Este artículo se publicó hace 14 años.
Las batallas del poeta
Luis García Montero
Pasear con José Emilio Pacheco por la Colonia Roma de México supone comprender que toda ciudad es una alegoría. Convivimos con una realidad en la que las ausencias están presentes. Y José Emilio se acuerda de todas las cosas, como recuerda versos, libros, autores. La lección de México, la destrucción de edificios maravillosos para levantar feos mamotretos, le sirvió para ser precavido con las rupturas literarias. Conserva un respeto extremo por la tradición que, encarnado en vida, se convierte en una forma de sabiduría.
El respeto por la tradición no puede confundirse con el tradicionalismo. Los clásicos enseñan sobre todo a buscar respuestas literarias a un tiempo, a perseguir las palabras de cada nueva realidad. Y aunque la fluidez de la vida tenga algo de cíclico, y la barbarie del pasado se repita en la violencia del siglo XX, la poesía no puede paralizarse en su oficio de sentir, interpretar y nombrar la realidad. Por eso, después de irrumpir en la historia de la poesía con un libro de perfección simbolista, Los elementos de la noche (1963), reeditado en España por Visor, apostó por una vuelta de tuerca estilística en No me preguntes cómo pasa el tiempo (1969) y escribió su Disertación sobre la consonancia para explicarse con los preceptistas que, en nombre del pasado, suelen repetir asustados: "Esto no es poesía".

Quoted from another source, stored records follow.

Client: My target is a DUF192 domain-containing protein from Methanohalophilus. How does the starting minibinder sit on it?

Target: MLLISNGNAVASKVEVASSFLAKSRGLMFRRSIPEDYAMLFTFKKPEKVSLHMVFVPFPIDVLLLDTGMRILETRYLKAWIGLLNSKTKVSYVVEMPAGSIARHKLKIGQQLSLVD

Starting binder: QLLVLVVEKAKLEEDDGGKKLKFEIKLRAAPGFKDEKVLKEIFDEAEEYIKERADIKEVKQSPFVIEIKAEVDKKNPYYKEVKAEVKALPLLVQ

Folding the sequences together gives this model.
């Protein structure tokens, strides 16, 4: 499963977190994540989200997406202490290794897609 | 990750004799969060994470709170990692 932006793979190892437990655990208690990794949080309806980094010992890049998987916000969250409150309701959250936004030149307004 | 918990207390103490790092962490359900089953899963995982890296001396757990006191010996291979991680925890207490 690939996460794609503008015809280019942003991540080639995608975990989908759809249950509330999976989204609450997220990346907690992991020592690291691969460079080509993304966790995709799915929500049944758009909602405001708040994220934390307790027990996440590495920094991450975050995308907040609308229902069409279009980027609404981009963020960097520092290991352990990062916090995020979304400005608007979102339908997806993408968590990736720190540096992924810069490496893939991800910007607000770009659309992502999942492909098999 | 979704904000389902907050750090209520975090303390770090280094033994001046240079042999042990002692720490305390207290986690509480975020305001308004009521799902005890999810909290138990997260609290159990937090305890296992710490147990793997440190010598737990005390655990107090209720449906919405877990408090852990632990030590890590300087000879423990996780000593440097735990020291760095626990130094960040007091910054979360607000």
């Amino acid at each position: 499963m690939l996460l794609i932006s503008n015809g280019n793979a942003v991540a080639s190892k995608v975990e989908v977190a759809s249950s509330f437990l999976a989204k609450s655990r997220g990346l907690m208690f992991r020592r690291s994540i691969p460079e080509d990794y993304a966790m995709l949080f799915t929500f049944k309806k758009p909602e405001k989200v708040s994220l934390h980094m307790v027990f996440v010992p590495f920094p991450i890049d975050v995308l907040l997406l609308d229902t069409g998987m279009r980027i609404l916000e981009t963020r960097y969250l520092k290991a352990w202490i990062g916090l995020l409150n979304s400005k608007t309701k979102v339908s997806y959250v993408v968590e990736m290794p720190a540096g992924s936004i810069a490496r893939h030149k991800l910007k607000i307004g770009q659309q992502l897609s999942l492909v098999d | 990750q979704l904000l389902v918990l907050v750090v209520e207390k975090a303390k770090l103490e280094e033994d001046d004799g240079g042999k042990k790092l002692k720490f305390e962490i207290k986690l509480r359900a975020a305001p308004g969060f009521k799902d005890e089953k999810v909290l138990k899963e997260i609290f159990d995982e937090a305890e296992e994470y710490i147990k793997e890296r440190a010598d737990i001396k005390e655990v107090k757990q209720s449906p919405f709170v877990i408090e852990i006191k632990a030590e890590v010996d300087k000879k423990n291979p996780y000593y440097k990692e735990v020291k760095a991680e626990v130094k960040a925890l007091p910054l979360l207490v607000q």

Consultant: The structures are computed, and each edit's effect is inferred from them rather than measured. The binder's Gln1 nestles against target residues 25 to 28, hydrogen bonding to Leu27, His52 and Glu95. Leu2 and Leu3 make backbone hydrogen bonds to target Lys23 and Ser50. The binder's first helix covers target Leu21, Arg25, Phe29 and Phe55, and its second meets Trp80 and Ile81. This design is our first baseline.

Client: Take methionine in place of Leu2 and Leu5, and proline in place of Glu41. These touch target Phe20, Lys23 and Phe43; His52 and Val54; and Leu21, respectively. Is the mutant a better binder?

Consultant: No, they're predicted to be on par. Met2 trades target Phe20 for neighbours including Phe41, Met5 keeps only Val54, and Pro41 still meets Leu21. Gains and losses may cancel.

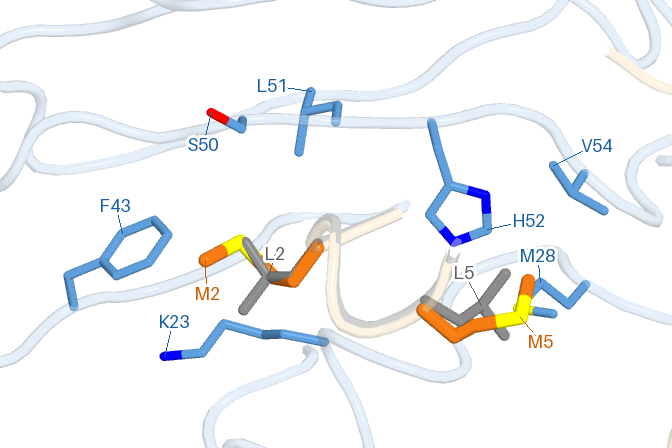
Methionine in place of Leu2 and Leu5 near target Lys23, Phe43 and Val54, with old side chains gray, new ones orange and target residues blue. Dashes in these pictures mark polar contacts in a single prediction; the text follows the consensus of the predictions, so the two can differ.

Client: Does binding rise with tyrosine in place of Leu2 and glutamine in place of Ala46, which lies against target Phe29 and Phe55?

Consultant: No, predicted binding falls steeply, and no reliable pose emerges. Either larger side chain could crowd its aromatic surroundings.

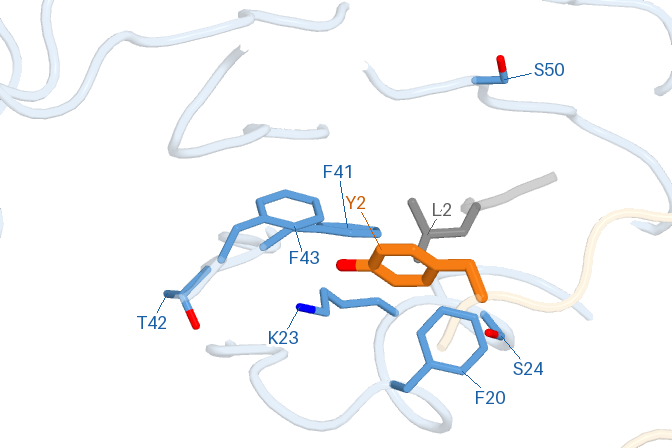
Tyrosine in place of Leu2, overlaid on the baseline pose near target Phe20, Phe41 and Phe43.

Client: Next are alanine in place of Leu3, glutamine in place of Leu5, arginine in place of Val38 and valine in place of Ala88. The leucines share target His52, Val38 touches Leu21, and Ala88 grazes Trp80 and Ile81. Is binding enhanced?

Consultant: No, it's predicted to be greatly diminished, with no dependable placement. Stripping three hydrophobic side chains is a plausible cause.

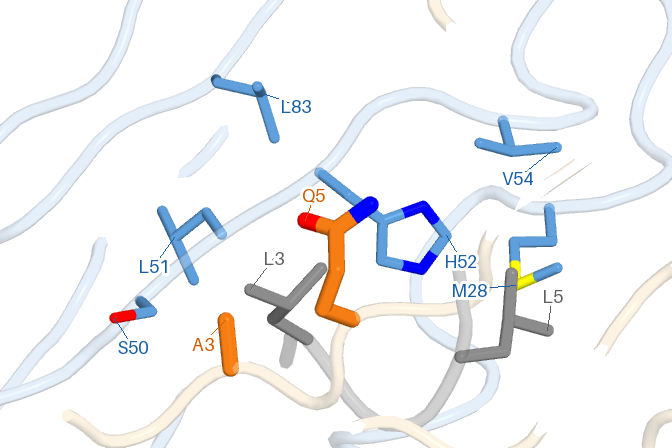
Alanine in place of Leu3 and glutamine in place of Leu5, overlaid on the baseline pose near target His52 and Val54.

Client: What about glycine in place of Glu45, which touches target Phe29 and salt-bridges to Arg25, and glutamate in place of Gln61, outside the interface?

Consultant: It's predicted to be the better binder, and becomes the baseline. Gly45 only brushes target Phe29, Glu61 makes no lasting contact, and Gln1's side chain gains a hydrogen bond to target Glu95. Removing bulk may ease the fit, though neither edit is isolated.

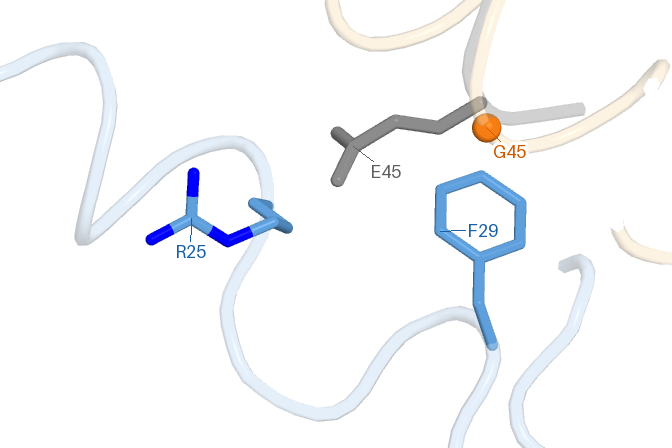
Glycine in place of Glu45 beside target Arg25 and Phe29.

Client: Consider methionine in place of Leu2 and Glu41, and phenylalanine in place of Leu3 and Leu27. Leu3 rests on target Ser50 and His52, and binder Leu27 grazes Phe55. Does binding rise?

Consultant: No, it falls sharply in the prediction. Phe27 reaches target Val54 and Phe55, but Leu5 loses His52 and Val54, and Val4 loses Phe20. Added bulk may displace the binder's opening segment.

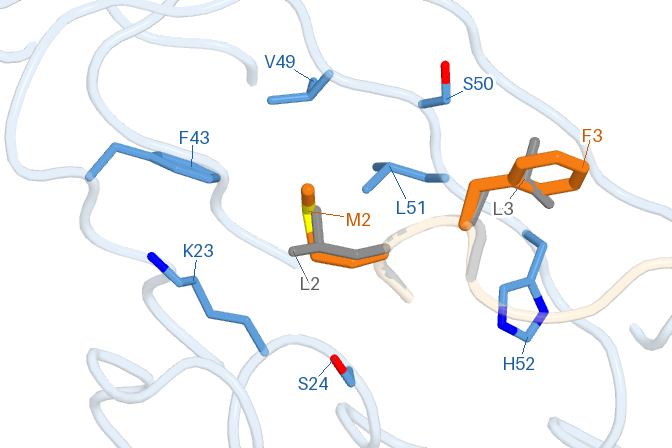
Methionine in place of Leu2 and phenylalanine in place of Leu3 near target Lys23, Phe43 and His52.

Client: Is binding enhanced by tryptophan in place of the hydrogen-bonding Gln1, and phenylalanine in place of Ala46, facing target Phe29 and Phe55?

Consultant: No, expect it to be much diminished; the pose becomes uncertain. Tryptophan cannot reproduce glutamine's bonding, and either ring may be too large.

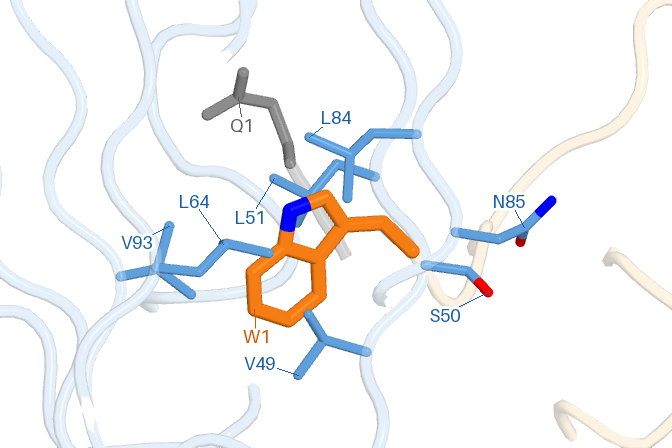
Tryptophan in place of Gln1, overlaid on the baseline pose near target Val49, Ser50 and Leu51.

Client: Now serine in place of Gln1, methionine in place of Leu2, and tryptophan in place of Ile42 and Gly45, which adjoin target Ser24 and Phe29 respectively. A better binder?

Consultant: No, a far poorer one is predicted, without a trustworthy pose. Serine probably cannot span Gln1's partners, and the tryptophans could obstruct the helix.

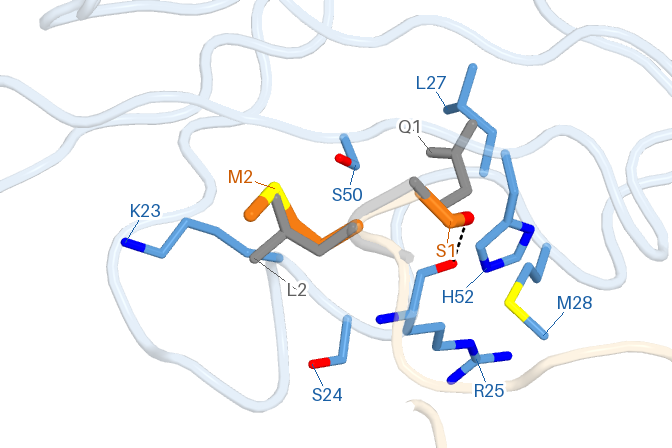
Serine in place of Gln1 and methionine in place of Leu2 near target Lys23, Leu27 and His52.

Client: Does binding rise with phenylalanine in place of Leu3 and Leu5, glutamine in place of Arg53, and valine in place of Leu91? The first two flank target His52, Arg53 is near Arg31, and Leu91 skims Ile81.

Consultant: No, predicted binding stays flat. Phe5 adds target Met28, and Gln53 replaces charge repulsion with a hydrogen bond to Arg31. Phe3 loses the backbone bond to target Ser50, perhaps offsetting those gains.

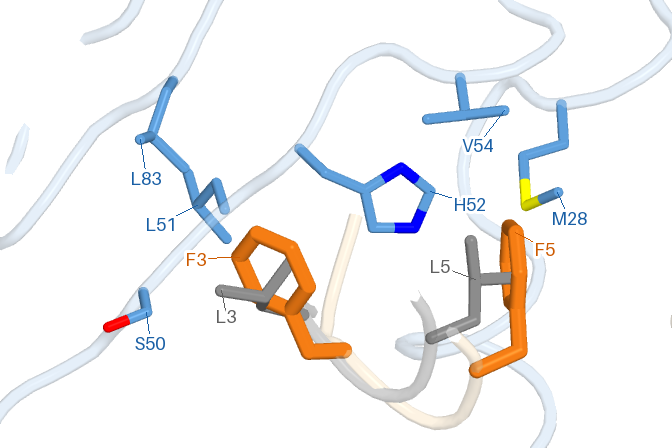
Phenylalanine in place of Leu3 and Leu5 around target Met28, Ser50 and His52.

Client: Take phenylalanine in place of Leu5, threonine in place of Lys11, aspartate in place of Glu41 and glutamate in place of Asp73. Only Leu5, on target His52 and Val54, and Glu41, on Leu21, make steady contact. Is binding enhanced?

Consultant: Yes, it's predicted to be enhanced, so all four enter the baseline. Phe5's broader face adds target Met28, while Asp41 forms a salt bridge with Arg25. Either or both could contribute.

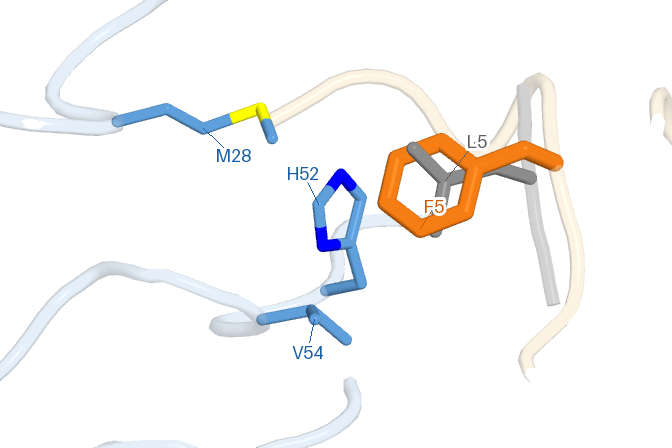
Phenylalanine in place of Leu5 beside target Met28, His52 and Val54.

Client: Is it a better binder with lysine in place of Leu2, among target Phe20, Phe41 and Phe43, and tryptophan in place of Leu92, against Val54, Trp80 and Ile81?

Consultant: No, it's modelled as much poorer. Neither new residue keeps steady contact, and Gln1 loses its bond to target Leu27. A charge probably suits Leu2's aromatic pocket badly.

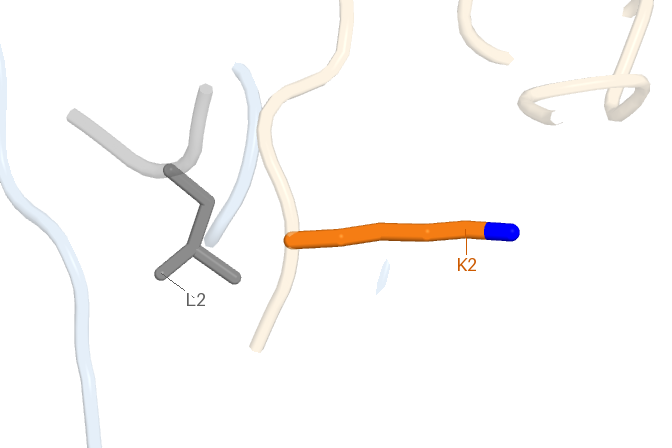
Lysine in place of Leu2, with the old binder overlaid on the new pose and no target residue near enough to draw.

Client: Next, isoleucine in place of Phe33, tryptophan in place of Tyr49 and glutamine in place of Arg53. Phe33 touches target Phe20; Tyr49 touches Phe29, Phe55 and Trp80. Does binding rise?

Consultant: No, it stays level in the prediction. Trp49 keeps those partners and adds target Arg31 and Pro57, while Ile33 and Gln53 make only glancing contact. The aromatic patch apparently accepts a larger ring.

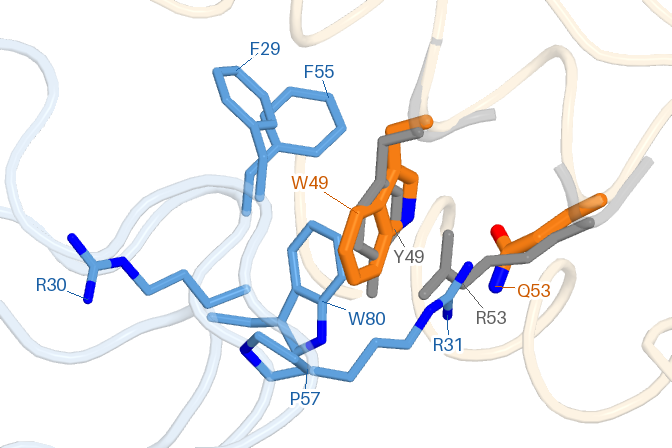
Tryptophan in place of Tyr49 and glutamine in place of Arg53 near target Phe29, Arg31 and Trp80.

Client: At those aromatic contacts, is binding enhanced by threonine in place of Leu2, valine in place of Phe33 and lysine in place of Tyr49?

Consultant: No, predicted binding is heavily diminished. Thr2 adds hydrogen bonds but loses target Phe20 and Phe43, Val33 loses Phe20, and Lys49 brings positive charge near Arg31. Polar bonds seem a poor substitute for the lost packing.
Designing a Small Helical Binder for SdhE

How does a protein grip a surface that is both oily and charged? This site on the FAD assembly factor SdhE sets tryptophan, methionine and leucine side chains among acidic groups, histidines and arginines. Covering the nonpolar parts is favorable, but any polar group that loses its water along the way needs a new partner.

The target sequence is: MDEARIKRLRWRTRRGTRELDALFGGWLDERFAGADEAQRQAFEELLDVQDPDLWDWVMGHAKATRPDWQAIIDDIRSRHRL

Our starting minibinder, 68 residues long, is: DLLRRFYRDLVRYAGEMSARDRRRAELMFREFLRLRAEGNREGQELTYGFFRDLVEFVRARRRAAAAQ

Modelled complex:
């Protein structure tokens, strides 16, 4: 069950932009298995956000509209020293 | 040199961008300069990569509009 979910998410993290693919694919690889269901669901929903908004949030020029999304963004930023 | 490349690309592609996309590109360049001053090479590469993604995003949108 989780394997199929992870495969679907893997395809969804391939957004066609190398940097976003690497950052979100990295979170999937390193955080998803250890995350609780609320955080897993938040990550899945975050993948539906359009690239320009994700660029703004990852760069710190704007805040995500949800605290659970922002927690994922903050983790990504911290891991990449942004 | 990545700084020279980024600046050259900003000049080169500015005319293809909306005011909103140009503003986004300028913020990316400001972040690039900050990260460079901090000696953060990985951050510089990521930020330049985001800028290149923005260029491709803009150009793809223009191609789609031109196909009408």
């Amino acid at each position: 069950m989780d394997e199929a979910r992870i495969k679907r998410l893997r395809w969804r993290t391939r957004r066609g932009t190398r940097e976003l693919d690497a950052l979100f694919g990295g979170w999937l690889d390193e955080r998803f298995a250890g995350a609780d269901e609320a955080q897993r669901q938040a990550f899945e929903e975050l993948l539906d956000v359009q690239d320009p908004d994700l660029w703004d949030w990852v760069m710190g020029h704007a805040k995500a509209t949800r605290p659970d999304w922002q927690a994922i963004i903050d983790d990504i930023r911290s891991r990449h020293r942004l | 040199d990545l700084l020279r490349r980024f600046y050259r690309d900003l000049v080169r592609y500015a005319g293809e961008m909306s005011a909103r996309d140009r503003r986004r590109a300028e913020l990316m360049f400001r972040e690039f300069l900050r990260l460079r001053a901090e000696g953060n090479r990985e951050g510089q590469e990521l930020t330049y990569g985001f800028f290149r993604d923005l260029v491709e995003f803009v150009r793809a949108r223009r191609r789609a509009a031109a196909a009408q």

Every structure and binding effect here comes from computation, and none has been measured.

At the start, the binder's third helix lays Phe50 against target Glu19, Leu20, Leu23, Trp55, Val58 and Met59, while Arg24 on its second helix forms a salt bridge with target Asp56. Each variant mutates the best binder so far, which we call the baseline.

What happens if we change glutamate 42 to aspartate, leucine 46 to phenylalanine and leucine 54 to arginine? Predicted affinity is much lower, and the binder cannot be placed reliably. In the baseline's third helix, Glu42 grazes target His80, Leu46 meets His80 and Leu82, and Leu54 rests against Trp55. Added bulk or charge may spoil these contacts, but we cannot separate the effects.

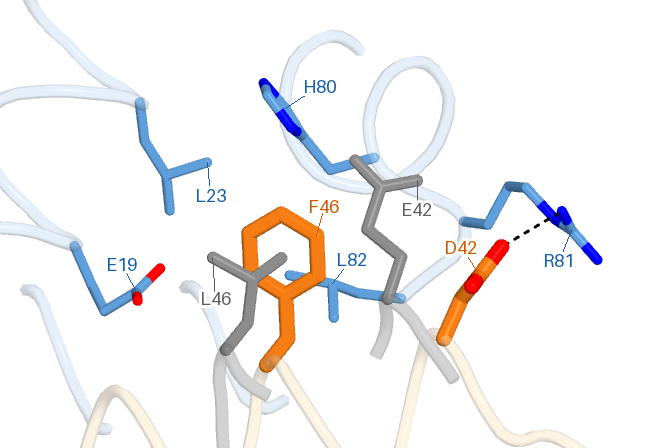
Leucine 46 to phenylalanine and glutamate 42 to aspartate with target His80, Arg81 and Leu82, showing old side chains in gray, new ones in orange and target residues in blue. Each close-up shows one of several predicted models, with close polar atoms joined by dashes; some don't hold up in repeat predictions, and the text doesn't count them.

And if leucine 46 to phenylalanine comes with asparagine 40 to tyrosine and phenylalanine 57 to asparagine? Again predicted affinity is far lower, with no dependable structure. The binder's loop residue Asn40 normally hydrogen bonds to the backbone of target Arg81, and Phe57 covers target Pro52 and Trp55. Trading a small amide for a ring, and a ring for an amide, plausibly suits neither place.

La poesía de José Emilio es clásica y aventurera. Su obra ha levantado una épica íntima y seca que pone palabras a la desolación, a la injusticia, a la belleza y a la ley de extranjería que siente cualquier ser humano que no se humilla ante el poder. Ese es su oficio de poeta. No se trata ni de un pesimista, ni de un optimista, sino de alguien que ha hecho de la lucidez su forma de resistencia.
* Poeta. Autor de Mañana no será lo que Dios quiera.